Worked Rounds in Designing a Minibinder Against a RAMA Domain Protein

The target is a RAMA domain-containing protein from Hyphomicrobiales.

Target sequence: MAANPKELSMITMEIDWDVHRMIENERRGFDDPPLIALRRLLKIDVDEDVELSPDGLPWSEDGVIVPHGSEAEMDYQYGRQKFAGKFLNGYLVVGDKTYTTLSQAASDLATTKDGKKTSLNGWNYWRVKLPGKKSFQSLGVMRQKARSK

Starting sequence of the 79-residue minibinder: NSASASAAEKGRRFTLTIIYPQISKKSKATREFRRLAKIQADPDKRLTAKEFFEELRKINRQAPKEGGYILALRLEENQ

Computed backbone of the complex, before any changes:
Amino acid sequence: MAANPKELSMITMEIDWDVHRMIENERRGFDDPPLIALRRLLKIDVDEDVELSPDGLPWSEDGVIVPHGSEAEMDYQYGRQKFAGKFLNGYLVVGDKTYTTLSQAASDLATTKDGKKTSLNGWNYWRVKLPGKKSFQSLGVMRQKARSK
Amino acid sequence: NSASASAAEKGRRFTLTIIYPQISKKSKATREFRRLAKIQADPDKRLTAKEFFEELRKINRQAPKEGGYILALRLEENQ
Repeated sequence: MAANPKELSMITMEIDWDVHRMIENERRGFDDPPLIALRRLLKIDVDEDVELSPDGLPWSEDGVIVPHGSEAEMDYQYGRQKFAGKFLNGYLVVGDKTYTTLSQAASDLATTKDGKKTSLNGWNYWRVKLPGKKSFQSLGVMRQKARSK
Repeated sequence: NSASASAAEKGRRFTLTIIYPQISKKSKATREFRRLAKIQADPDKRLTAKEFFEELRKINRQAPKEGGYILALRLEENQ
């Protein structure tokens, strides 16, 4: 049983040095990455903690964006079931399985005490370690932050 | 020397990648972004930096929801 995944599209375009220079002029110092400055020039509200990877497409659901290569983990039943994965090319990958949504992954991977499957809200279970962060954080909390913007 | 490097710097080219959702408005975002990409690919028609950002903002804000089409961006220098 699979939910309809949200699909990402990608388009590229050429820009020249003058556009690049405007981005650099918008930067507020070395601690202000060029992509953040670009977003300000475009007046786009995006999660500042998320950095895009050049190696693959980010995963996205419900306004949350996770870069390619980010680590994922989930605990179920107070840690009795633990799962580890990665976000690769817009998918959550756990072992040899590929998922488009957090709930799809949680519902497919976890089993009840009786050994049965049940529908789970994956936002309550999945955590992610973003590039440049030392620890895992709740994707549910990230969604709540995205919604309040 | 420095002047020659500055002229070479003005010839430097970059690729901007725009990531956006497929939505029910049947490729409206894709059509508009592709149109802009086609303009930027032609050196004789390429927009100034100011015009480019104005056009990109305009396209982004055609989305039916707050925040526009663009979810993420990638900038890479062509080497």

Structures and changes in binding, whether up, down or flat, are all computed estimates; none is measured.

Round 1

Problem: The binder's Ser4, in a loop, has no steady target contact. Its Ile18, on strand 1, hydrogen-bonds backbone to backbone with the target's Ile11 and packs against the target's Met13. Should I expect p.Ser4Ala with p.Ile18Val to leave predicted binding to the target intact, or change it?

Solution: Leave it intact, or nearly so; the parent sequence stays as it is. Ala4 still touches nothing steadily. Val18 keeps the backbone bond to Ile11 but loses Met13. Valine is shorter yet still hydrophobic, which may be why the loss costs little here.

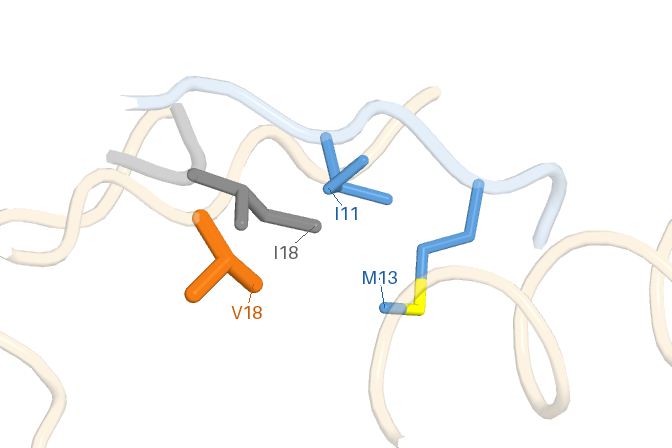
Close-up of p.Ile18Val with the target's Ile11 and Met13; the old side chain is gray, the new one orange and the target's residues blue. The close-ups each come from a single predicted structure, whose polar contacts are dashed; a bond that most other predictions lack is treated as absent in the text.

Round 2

++++++++

| Action item |
Each line of the entries where the string "NSASASAAEKGRRFTLTIIYPQISKKSKATREFRRLAKIQADPDKRLTAKEFFEELRKINRQAPKEGGYILALRLEENQ" occurs should be shown.

| Response to this task |
Starting sequence of the 79-residue minibinder: NSASASAAEKGRRFTLTIIYPQISKKSKATREFRRLAKIQADPDKRLTAKEFFEELRKINRQAPKEGGYILALRLEENQ
Amino acid sequence: NSASASAAEKGRRFTLTIIYPQISKKSKATREFRRLAKIQADPDKRLTAKEFFEELRKINRQAPKEGGYILALRLEENQ
Repeated sequence: NSASASAAEKGRRFTLTIIYPQISKKSKATREFRRLAKIQADPDKRLTAKEFFEELRKINRQAPKEGGYILALRLEENQ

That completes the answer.